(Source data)
□ □ □ □ □ □ □
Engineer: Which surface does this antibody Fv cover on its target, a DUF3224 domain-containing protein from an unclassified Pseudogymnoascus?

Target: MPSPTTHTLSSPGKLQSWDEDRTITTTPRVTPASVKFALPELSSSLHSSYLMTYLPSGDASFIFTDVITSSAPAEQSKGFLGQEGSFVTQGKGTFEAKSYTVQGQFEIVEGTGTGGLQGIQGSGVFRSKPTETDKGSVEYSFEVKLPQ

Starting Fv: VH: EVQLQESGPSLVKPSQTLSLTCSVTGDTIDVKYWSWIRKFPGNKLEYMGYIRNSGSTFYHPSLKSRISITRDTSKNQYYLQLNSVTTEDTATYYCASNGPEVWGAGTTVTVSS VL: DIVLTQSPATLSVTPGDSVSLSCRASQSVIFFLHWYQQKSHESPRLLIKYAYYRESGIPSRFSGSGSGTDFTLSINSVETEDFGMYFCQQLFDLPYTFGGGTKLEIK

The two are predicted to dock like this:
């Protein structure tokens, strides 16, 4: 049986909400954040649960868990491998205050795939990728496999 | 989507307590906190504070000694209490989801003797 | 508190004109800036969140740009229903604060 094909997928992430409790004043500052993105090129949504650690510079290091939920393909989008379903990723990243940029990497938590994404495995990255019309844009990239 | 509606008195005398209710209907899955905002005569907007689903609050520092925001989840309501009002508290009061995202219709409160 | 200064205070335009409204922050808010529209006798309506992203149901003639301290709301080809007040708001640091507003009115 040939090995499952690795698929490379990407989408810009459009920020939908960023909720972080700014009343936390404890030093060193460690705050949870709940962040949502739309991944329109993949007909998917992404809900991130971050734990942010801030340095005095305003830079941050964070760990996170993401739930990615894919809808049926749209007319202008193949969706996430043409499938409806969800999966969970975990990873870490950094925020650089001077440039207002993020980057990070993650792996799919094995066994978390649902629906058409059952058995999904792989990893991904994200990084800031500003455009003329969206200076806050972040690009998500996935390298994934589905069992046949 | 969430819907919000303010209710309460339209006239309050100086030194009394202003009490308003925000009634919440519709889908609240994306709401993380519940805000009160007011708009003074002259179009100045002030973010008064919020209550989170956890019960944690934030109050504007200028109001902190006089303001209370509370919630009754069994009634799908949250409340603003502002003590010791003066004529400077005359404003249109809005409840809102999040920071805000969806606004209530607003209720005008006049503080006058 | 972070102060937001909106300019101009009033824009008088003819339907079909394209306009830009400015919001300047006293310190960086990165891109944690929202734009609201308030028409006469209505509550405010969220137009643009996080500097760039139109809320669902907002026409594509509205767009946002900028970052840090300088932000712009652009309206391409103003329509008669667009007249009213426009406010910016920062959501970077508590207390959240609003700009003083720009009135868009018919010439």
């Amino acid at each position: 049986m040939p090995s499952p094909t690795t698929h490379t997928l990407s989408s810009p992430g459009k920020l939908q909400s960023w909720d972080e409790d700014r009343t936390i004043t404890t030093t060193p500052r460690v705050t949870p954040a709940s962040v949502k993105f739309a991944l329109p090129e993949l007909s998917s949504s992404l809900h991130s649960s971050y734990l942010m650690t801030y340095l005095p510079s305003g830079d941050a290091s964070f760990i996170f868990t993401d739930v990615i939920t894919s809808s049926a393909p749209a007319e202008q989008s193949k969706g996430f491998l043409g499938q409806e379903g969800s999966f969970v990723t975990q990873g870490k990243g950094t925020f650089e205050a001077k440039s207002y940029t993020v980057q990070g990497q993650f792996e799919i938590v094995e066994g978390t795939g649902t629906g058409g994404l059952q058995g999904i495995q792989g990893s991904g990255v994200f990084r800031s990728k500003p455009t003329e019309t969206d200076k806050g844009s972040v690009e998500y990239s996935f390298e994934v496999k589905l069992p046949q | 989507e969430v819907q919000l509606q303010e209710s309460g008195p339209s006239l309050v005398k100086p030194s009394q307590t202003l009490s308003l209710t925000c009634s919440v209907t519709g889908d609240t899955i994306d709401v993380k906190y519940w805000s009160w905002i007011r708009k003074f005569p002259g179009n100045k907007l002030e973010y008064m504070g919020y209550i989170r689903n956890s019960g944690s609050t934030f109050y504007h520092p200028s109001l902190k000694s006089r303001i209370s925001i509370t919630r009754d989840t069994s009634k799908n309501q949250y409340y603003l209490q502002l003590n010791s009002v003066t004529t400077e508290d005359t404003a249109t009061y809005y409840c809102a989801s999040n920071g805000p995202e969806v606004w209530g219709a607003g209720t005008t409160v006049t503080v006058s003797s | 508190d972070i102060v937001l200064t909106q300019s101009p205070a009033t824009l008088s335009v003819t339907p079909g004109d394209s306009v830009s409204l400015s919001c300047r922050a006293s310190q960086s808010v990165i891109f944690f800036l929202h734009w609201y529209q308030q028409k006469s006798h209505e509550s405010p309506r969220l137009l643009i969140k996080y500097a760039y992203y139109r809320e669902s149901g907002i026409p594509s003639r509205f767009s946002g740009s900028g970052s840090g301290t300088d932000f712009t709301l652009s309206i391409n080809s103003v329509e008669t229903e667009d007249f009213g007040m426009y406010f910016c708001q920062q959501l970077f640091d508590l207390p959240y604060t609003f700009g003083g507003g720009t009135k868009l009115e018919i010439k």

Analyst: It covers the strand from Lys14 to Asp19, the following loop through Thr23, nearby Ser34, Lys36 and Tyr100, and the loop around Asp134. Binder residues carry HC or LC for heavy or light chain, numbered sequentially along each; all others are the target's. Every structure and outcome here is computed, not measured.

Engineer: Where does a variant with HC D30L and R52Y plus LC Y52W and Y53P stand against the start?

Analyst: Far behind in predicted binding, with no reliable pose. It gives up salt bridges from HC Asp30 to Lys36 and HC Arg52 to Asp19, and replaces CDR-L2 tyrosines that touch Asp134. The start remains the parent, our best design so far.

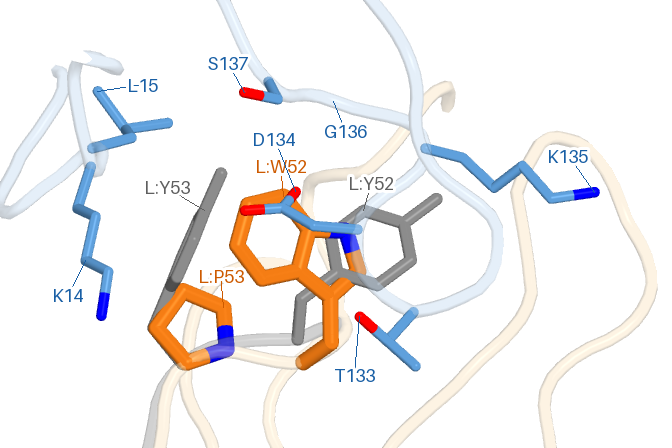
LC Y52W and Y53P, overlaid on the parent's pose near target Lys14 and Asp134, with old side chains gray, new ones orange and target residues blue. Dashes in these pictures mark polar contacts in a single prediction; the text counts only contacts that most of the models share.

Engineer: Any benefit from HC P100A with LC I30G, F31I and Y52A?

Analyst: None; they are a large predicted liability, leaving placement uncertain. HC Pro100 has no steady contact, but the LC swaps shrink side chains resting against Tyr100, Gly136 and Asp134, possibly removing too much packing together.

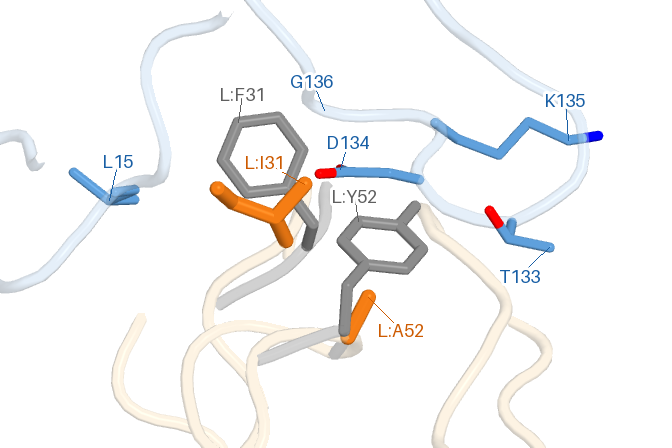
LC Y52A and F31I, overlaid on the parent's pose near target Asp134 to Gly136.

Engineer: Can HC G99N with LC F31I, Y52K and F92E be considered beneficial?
□ □ □ □ □ □ □
**EXERCISE DESCRIPTION**
Word for word, repeat the line holding "LC Y52A and" and all lines after it through the end of the entries above.

**SOLUTION BELOW**
LC Y52A and F31I, overlaid on the parent's pose near target Asp134 to Gly136.

Engineer: Can HC G99N with LC F31I, Y52K and F92E be considered beneficial?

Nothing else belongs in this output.